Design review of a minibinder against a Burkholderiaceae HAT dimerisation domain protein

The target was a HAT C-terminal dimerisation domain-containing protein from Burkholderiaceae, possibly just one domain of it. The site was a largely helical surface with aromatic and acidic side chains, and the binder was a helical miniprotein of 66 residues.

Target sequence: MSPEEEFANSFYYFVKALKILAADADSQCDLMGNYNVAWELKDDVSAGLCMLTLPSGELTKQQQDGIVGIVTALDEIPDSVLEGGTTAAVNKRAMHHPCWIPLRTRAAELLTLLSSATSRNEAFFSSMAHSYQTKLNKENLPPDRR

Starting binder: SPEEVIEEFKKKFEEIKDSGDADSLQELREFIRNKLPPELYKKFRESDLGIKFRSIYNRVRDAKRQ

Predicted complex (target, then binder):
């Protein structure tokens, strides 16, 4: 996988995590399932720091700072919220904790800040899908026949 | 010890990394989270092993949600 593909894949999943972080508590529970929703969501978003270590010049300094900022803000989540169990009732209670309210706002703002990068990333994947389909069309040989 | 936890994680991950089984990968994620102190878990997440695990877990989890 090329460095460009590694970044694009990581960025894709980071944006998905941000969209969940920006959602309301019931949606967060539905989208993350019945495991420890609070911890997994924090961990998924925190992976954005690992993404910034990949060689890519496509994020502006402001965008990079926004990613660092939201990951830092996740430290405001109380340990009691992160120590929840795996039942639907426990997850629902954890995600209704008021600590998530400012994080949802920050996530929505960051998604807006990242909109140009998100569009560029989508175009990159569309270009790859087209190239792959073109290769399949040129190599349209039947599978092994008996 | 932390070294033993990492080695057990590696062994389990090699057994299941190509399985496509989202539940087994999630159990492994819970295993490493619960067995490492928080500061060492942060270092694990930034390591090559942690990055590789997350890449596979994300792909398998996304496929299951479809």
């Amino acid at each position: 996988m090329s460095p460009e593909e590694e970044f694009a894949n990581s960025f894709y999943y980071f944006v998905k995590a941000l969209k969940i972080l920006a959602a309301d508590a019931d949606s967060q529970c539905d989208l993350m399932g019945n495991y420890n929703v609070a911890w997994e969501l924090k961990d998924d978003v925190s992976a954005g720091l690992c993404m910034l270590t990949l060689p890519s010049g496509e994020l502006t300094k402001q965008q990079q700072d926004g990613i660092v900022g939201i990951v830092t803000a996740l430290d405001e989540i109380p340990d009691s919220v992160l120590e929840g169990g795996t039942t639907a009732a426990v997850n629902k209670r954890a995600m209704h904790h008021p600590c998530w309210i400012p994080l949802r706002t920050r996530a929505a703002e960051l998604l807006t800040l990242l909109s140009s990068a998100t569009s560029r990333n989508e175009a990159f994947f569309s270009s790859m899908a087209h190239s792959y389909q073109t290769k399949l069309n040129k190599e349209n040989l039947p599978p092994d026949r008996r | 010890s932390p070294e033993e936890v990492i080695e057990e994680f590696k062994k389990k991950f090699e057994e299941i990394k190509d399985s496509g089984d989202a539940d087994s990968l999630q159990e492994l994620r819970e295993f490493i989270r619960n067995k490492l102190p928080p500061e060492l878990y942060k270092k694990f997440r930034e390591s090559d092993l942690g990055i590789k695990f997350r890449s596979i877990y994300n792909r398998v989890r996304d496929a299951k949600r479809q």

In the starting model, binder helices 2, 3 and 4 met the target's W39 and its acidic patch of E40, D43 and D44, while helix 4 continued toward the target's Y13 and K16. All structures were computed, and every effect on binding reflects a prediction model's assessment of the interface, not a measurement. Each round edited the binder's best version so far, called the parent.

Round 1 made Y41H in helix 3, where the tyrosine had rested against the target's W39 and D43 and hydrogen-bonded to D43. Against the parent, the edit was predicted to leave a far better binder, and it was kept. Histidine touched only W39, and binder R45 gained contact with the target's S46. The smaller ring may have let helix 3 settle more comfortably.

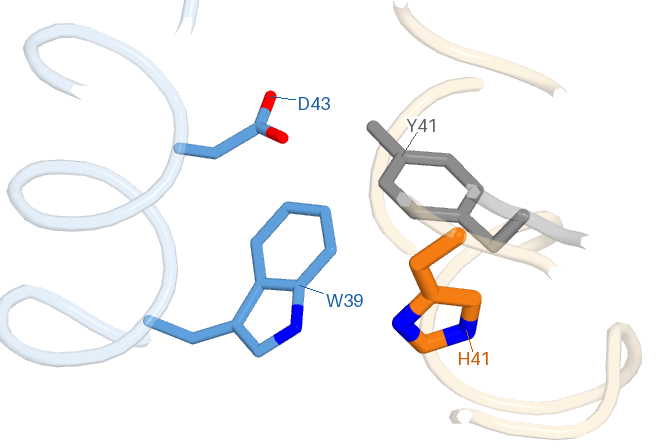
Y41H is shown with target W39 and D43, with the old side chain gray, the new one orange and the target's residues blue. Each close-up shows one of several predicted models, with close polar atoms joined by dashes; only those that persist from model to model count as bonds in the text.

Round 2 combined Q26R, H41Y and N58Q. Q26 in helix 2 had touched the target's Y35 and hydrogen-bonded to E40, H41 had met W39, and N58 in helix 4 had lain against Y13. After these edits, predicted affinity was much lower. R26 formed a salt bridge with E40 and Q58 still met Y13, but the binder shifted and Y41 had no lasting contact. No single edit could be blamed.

****************

# EXERCISE REQUIREMENTS
Repeat all of the listing above word for word, and exclude the pictures.

# RESPONSE
Design review of a minibinder against a Burkholderiaceae HAT dimerisation domain protein

The target was a HAT C-terminal dimerisation domain-containing protein from Burkholderiaceae, possibly just one domain of it. The site was a largely helical surface with aromatic and acidic side chains, and the binder was a helical miniprotein of 66 residues.

Target sequence: MSPEEEFANSFYYFVKALKILAADADSQCDLMGNYNVAWELKDDVSAGLCMLTLPSGELTKQQQDGIVGIVTALDEIPDSVLEGGTTAAVNKRAMHHPCWIPLRTRAAELLTLLSSATSRNEAFFSSMAHSYQTKLNKENLPPDRR

Starting binder: SPEEVIEEFKKKFEEIKDSGDADSLQELREFIRNKLPPELYKKFRESDLGIKFRSIYNRVRDAKRQ

Predicted complex (target, then binder):
């Protein structure tokens, strides 16, 4: 996988995590399932720091700072919220904790800040899908026949 | 010890990394989270092993949600 593909894949999943972080508590529970929703969501978003270590010049300094900022803000989540169990009732209670309210706002703002990068990333994947389909069309040989 | 936890994680991950089984990968994620102190878990997440695990877990989890 090329460095460009590694970044694009990581960025894709980071944006998905941000969209969940920006959602309301019931949606967060539905989208993350019945495991420890609070911890997994924090961990998924925190992976954005690992993404910034990949060689890519496509994020502006402001965008990079926004990613660092939201990951830092996740430290405001109380340990009691992160120590929840795996039942639907426990997850629902954890995600209704008021600590998530400012994080949802920050996530929505960051998604807006990242909109140009998100569009560029989508175009990159569309270009790859087209190239792959073109290769399949040129190599349209039947599978092994008996 | 932390070294033993990492080695057990590696062994389990090699057994299941190509399985496509989202539940087994999630159990492994819970295993490493619960067995490492928080500061060492942060270092694990930034390591090559942690990055590789997350890449596979994300792909398998996304496929299951479809």
């Amino acid at each position: 996988m090329s460095p460009e593909e590694e970044f694009a894949n990581s960025f894709y999943y980071f944006v998905k995590a941000l969209k969940i972080l920006a959602a309301d508590a019931d949606s967060q529970c539905d989208l993350m399932g019945n495991y420890n929703v609070a911890w997994e969501l924090k961990d998924d978003v925190s992976a954005g720091l690992c993404m910034l270590t990949l060689p890519s010049g496509e994020l502006t300094k402001q965008q990079q700072d926004g990613i660092v900022g939201i990951v830092t803000a996740l430290d405001e989540i109380p340990d009691s919220v992160l120590e929840g169990g795996t039942t639907a009732a426990v997850n629902k209670r954890a995600m209704h904790h008021p600590c998530w309210i400012p994080l949802r706002t920050r996530a929505a703002e960051l998604l807006t800040l990242l909109s140009s990068a998100t569009s560029r990333n989508e175009a990159f994947f569309s270009s790859m899908a087209h190239s792959y389909q073109t290769k399949l069309n040129k190599e349209n040989l039947p599978p092994d026949r008996r | 010890s932390p070294e033993e936890v990492i080695e057990e994680f590696k062994k389990k991950f090699e057994e299941i990394k190509d399985s496509g089984d989202a539940d087994s990968l999630q159990e492994l994620r819970e295993f490493i989270r619960n067995k490492l102190p928080p500061e060492l878990y942060k270092k694990f997440r930034e390591s090559d092993l942690g990055i590789k695990f997350r890449s596979i877990y994300n792909r398998v989890r996304d496929a299951k949600r479809q």

In the starting model, binder helices 2, 3 and 4 met the target's W39 and its acidic patch of E40, D43 and D44, while helix 4 continued toward the target's Y13 and K16. All structures were computed, and every effect on binding reflects a prediction model's assessment of the interface, not a measurement. Each round edited the binder's best version so far, called the parent.

Round 1 made Y41H in helix 3, where the tyrosine had rested against the target's W39 and D43 and hydrogen-bonded to D43. Against the parent, the edit was predicted to leave a far better binder, and it was kept. Histidine touched only W39, and binder R45 gained contact with the target's S46. The smaller ring may have let helix 3 settle more comfortably.

Y41H is shown with target W39 and D43, with the old side chain gray, the new one orange and the target's residues blue. Each close-up shows one of several predicted models, with close polar atoms joined by dashes; only those that persist from model to model count as bonds in the text.

Round 2 combined Q26R, H41Y and N58Q. Q26 in helix 2 had touched the target's Y35 and hydrogen-bonded to E40, H41 had met W39, and N58 in helix 4 had lain against Y13. After these edits, predicted affinity was much lower. R26 formed a salt bridge with E40 and Q58 still met Y13, but the binder shifted and Y41 had no lasting contact. No single edit could be blamed.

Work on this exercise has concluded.